What the task requires |
List all the lines in these records that hold "point".

Data records |
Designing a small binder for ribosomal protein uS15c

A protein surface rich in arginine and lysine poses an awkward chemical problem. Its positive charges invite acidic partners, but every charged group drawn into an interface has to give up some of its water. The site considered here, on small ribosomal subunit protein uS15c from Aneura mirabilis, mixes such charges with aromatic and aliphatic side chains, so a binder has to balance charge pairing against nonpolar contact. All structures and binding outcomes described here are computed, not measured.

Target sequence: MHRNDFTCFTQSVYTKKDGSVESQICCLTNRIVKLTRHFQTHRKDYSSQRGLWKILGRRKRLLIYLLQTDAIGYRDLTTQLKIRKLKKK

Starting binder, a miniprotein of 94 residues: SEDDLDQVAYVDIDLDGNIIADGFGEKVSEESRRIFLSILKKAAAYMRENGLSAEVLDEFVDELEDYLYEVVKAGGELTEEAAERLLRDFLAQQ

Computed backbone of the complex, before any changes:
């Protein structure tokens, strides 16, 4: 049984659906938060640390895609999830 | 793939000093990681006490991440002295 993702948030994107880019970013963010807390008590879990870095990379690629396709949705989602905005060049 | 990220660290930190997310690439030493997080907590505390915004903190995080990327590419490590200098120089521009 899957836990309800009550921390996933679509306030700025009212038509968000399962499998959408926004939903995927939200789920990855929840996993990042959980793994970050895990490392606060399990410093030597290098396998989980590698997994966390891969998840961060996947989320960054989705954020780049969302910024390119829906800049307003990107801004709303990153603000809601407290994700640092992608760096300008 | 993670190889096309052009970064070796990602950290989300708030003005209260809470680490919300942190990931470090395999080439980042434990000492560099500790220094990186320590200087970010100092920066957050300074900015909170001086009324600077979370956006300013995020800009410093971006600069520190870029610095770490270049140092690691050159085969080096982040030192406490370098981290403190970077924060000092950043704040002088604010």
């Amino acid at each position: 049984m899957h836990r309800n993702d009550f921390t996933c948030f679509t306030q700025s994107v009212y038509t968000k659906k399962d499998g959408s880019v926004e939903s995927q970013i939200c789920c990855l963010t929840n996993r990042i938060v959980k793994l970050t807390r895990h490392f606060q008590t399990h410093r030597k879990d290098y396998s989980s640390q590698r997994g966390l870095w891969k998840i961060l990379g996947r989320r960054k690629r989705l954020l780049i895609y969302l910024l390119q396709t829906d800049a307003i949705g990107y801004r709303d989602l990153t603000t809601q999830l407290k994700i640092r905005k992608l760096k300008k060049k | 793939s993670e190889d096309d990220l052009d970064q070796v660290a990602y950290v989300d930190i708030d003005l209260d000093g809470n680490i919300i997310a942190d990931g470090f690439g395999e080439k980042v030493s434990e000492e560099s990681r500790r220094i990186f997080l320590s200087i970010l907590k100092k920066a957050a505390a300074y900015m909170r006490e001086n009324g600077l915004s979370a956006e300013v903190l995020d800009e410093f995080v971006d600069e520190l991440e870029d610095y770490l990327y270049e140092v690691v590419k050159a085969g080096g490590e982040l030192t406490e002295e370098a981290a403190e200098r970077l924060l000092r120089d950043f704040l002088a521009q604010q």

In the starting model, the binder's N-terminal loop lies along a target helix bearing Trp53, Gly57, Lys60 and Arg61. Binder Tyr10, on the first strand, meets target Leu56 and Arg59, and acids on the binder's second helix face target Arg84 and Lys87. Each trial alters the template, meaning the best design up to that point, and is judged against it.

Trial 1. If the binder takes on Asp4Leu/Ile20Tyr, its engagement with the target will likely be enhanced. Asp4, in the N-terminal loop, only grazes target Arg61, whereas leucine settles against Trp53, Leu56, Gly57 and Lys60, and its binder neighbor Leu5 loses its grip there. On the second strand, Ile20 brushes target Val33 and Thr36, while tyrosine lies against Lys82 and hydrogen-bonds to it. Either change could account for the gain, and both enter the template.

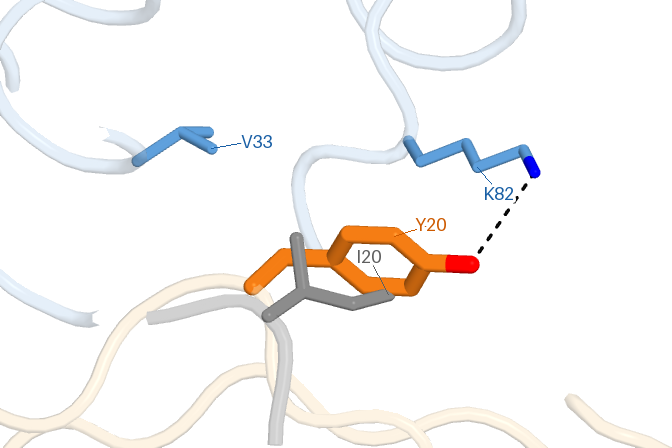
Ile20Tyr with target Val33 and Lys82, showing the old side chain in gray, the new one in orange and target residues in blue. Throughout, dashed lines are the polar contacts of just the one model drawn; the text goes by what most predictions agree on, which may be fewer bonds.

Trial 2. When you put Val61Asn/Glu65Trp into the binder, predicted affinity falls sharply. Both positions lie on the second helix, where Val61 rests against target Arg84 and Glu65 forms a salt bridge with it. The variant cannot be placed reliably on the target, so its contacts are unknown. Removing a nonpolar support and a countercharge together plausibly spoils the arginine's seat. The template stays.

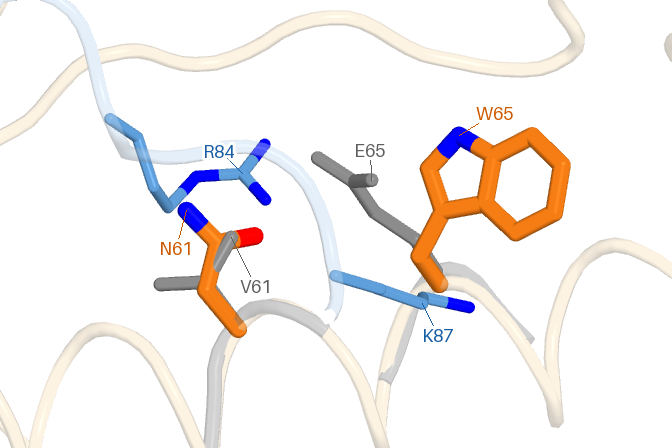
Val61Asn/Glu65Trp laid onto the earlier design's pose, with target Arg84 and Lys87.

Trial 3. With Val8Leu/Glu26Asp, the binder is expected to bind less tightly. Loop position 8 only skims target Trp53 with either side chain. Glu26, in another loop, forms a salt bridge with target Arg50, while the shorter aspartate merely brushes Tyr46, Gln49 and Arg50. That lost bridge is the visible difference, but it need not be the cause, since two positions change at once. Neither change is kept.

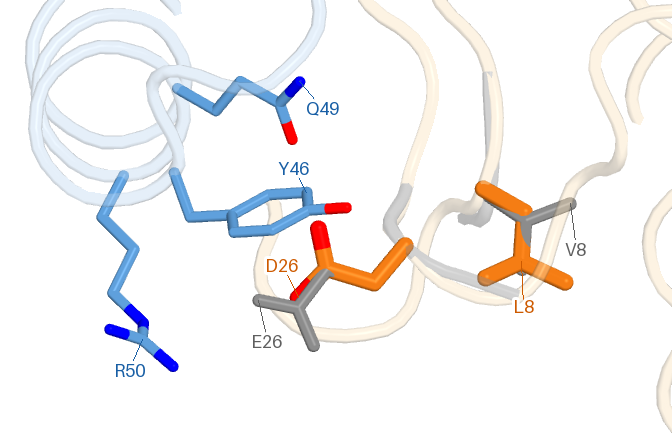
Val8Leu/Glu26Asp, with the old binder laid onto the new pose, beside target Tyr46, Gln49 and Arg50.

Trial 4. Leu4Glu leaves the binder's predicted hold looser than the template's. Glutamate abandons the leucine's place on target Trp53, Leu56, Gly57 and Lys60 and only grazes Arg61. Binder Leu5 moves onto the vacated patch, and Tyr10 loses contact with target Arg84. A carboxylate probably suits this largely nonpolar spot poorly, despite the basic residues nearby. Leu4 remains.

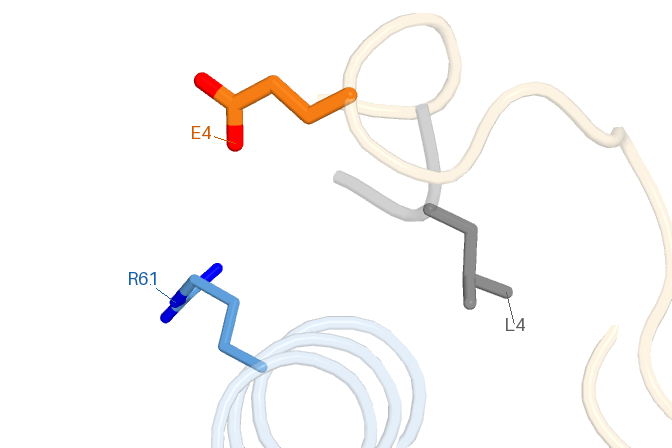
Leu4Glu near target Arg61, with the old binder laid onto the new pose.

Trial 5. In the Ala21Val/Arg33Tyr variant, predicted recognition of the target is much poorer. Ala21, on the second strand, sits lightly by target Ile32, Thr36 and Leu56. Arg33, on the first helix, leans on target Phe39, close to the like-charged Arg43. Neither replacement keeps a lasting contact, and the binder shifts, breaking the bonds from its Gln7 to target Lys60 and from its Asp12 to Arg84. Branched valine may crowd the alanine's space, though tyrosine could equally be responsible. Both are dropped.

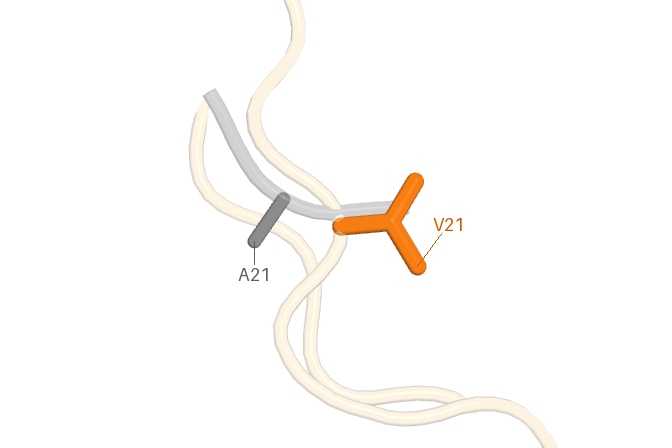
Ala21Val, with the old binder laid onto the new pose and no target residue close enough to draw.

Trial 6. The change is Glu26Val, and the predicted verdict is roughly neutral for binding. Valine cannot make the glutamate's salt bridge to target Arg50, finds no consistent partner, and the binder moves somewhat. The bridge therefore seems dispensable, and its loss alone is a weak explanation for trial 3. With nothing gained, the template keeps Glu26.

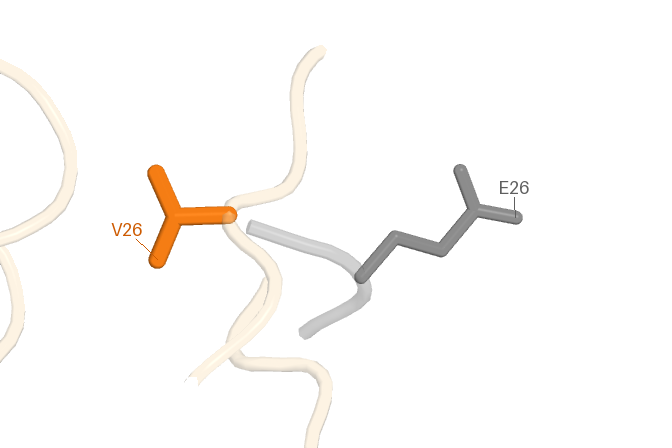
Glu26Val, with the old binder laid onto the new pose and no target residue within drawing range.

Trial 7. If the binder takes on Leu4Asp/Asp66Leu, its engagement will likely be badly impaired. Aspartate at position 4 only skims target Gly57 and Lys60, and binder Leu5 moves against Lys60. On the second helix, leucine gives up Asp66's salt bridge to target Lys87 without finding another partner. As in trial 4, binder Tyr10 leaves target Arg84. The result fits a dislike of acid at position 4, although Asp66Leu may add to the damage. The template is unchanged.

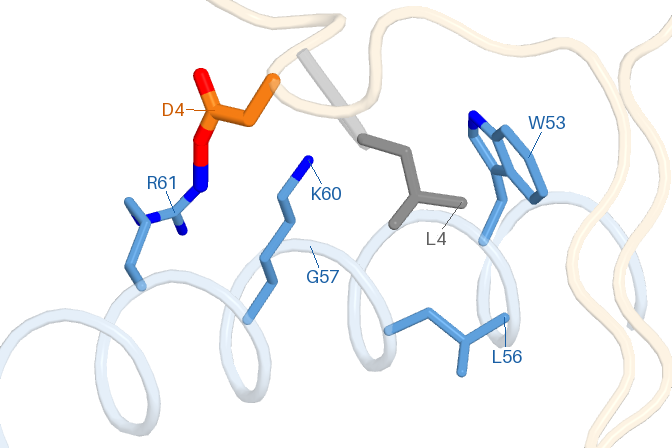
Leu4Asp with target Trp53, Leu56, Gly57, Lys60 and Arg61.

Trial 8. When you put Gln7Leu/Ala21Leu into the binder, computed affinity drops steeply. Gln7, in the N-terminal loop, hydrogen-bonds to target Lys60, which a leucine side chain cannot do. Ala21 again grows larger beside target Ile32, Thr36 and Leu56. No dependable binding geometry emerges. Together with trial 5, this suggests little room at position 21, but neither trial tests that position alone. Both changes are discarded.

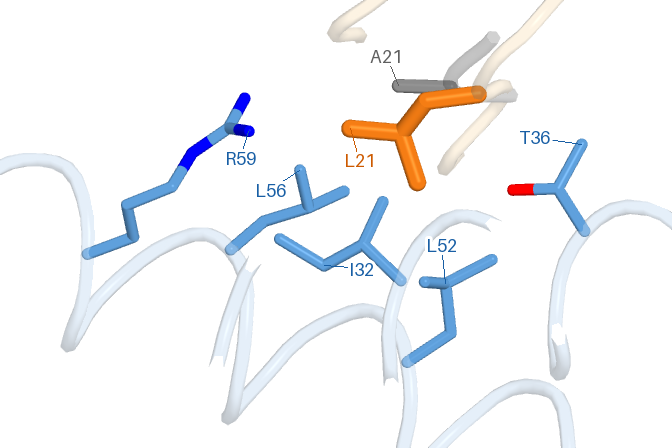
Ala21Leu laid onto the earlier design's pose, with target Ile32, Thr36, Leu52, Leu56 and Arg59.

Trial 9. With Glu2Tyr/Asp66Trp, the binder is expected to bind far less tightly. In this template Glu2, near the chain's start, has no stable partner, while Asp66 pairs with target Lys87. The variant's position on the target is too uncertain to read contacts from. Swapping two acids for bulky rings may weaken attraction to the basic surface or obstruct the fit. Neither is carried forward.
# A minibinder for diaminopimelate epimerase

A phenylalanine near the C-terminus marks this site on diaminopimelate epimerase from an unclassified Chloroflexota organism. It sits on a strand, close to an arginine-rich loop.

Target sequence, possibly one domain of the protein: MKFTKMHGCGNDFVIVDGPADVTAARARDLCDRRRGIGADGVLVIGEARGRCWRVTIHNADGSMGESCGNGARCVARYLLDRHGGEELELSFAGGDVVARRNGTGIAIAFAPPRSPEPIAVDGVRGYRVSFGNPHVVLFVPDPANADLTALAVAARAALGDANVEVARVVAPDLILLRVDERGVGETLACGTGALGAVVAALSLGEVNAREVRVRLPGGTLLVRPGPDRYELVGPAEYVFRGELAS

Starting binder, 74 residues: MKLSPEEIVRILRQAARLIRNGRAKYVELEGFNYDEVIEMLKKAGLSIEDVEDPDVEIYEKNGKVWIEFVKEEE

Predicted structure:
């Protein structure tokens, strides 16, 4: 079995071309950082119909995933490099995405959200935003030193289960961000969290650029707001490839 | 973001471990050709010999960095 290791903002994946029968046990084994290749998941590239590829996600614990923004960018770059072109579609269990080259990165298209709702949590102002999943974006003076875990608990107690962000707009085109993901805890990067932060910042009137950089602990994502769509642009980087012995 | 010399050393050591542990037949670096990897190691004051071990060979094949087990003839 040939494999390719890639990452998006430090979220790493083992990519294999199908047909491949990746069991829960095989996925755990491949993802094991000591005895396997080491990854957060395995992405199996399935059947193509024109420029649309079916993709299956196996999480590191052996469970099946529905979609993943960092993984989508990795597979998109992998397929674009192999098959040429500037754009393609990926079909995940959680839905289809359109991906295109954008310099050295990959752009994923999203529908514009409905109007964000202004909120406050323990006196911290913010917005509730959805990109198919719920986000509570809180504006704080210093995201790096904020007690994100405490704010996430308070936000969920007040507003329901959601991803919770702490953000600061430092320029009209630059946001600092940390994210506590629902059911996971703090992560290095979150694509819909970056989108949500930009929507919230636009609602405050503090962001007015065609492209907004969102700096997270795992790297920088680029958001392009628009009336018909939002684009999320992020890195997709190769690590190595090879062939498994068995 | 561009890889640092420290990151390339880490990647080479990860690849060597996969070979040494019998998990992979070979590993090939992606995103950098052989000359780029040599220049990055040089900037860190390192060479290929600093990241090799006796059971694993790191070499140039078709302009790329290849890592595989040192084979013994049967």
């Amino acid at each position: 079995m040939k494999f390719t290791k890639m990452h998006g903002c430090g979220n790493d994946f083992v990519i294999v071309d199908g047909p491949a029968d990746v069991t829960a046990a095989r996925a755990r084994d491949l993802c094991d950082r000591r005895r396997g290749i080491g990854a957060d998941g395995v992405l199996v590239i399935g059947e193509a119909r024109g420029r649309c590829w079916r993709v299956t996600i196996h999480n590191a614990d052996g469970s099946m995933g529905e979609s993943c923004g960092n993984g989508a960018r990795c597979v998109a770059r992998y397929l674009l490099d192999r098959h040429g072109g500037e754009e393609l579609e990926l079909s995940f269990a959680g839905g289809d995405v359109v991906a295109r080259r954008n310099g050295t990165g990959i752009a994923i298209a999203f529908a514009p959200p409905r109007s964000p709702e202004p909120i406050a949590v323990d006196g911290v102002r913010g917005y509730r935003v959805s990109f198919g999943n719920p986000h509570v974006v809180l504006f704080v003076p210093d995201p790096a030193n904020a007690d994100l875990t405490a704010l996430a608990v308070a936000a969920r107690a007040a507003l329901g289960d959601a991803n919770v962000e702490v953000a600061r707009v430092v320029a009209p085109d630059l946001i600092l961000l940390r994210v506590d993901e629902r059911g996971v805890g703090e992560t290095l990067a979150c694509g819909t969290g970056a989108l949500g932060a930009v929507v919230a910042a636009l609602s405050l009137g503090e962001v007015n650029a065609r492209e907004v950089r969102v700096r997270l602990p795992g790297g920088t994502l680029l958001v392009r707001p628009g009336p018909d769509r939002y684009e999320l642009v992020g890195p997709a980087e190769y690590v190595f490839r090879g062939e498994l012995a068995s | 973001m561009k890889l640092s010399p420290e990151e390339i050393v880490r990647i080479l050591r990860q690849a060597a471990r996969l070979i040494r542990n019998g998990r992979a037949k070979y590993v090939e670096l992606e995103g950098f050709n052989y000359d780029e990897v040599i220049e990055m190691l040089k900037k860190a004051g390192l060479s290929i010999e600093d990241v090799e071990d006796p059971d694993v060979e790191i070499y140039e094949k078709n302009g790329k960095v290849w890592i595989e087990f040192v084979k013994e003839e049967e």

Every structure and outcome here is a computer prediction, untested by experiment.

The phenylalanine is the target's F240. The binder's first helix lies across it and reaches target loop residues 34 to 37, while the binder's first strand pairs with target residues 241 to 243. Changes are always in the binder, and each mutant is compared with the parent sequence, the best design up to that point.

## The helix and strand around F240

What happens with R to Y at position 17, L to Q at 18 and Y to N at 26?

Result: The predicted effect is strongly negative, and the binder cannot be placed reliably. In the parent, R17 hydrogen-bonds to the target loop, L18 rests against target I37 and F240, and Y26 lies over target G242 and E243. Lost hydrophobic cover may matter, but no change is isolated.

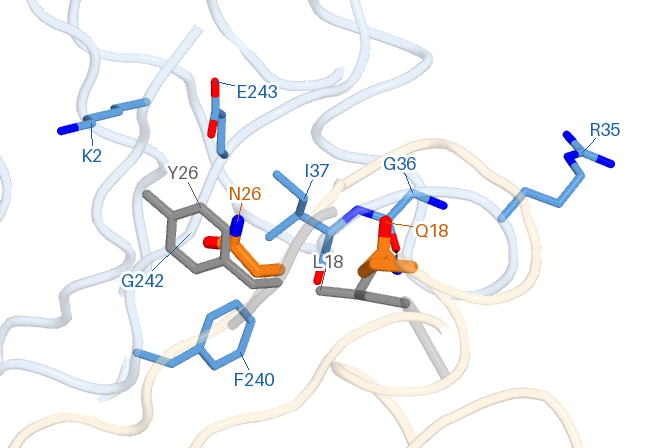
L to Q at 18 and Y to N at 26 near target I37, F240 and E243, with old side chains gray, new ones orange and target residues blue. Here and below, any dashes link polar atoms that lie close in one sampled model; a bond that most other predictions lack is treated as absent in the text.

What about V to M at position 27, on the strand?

Output below |
In the starting model, the binder's N-terminal loop lies along a target helix bearing Trp53, Gly57, Lys60 and Arg61. Binder Tyr10, on the first strand, meets target Leu56 and Arg59, and acids on the binder's second helix face target Arg84 and Lys87. Each trial alters the template, meaning the best design up to that point, and is judged against it.
The phenylalanine is the target's F240. The binder's first helix lies across it and reaches target loop residues 34 to 37, while the binder's first strand pairs with target residues 241 to 243. Changes are always in the binder, and each mutant is compared with the parent sequence, the best design up to that point.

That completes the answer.